== Segment start ==
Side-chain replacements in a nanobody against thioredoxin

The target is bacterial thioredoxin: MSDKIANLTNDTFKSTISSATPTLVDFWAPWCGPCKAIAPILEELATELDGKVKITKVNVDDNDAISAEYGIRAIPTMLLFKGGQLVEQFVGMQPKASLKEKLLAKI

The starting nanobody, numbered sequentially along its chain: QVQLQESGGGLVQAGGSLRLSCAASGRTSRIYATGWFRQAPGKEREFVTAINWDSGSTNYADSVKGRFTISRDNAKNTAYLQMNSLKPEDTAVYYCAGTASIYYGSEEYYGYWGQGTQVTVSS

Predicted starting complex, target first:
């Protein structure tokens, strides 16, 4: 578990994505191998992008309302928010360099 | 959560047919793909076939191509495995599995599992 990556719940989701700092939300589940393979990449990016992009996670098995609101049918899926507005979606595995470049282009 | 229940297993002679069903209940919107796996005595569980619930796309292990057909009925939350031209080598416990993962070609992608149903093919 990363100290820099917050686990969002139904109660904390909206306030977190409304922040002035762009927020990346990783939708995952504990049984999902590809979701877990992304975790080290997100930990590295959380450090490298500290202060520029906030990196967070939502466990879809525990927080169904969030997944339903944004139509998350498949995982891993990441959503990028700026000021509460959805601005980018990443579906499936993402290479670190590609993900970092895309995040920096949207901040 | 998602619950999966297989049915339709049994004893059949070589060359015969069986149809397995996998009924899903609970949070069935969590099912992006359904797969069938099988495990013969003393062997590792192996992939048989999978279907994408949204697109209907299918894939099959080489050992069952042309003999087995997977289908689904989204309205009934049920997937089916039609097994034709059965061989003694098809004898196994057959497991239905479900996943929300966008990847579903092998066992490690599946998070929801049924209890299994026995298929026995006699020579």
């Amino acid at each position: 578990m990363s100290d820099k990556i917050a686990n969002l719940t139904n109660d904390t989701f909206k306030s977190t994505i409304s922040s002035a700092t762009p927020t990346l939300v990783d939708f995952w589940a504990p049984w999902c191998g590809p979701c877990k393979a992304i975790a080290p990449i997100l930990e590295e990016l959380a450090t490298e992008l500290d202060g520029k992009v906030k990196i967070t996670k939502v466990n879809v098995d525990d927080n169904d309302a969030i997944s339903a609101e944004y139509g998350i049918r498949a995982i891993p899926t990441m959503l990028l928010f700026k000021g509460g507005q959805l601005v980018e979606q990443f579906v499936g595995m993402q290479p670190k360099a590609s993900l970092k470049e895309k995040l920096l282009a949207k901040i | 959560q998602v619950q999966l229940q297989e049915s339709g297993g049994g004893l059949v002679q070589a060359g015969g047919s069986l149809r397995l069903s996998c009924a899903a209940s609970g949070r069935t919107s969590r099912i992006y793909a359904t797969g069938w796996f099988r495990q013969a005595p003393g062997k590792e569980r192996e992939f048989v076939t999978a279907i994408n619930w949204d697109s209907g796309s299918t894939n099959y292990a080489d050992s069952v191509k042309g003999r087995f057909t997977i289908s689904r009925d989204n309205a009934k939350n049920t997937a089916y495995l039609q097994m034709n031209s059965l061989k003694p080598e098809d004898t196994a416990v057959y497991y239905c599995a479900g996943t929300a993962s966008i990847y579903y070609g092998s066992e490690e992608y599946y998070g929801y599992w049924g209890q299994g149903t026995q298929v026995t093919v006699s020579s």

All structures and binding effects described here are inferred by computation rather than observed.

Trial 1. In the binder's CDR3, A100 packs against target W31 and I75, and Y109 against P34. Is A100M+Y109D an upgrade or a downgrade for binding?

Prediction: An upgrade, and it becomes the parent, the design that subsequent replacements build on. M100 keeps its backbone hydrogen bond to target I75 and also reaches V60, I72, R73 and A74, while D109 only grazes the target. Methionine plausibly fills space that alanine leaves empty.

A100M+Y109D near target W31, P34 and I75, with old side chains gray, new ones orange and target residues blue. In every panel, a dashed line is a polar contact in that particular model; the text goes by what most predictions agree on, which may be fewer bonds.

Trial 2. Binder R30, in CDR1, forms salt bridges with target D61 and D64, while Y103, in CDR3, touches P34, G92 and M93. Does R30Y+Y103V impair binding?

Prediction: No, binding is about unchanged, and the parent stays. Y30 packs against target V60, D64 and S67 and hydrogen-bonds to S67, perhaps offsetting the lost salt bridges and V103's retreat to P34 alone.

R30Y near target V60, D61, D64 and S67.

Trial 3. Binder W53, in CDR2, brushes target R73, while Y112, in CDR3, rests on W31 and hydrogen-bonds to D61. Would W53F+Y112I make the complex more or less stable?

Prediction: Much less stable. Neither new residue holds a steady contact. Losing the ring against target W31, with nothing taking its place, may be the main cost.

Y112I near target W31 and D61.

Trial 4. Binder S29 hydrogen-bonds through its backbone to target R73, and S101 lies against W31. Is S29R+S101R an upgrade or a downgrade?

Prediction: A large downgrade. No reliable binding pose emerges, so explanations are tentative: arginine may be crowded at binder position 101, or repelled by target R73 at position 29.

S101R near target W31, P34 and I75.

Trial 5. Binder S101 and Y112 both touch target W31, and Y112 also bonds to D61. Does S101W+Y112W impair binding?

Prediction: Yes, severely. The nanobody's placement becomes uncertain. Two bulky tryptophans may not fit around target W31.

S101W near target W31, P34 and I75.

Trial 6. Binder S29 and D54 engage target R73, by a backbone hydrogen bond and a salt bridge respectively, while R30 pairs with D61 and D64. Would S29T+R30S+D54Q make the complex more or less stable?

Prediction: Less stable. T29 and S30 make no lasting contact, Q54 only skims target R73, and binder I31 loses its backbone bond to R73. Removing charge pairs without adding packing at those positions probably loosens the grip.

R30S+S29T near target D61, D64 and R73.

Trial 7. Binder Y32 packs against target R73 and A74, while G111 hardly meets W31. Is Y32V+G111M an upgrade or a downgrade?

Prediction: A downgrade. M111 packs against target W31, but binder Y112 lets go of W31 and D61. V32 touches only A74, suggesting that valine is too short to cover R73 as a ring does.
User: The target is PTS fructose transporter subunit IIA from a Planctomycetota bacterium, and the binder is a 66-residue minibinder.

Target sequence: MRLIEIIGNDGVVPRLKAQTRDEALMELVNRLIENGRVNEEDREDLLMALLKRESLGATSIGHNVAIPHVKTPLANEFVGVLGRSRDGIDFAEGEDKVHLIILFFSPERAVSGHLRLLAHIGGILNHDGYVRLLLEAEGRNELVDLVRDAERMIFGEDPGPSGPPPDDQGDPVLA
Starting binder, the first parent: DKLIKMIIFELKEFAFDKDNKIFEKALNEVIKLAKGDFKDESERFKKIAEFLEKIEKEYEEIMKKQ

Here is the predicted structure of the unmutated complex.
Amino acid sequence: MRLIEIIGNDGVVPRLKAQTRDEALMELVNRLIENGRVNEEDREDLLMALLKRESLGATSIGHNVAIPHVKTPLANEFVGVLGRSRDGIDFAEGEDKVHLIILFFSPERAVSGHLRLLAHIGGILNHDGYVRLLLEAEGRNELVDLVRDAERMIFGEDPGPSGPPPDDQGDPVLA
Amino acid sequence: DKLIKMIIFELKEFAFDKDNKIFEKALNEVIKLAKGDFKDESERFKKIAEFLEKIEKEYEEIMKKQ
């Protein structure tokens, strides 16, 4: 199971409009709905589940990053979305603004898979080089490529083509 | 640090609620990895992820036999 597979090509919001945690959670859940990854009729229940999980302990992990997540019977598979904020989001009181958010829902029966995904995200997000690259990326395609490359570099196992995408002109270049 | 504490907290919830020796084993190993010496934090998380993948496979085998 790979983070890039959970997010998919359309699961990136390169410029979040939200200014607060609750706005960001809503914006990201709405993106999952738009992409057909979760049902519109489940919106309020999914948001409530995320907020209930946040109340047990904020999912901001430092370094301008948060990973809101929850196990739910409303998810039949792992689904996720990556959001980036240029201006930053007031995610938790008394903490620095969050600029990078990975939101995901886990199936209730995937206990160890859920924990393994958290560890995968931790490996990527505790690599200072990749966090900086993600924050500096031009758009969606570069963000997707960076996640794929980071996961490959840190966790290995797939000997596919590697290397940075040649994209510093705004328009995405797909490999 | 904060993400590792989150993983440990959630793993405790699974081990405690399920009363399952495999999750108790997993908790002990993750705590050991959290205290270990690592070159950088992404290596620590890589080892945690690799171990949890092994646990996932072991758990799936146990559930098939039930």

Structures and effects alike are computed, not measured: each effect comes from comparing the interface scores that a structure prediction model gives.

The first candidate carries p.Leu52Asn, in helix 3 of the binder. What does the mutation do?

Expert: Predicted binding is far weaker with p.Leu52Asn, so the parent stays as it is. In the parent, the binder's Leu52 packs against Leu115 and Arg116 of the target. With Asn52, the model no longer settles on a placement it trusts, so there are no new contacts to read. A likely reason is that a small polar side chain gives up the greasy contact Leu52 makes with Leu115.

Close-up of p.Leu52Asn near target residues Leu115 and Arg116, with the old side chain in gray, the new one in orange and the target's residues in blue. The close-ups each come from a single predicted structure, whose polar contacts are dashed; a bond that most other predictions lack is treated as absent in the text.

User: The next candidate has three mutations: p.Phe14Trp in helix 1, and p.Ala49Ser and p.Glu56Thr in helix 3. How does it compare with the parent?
== Segment end ==
• **WORK INSTRUCTIONS**: In the listing above, find the line with "All structures and" and the line with "R30Y near target V60, D61, D64 and S67.", then reproduce both and every line between them exactly.

• **RESULT OF THIS TASK**:
All structures and binding effects described here are inferred by computation rather than observed.

Trial 1. In the binder's CDR3, A100 packs against target W31 and I75, and Y109 against P34. Is A100M+Y109D an upgrade or a downgrade for binding?

Prediction: An upgrade, and it becomes the parent, the design that subsequent replacements build on. M100 keeps its backbone hydrogen bond to target I75 and also reaches V60, I72, R73 and A74, while D109 only grazes the target. Methionine plausibly fills space that alanine leaves empty.

A100M+Y109D near target W31, P34 and I75, with old side chains gray, new ones orange and target residues blue. In every panel, a dashed line is a polar contact in that particular model; the text goes by what most predictions agree on, which may be fewer bonds.

Trial 2. Binder R30, in CDR1, forms salt bridges with target D61 and D64, while Y103, in CDR3, touches P34, G92 and M93. Does R30Y+Y103V impair binding?

Prediction: No, binding is about unchanged, and the parent stays. Y30 packs against target V60, D64 and S67 and hydrogen-bonds to S67, perhaps offsetting the lost salt bridges and V103's retreat to P34 alone.

R30Y near target V60, D61, D64 and S67.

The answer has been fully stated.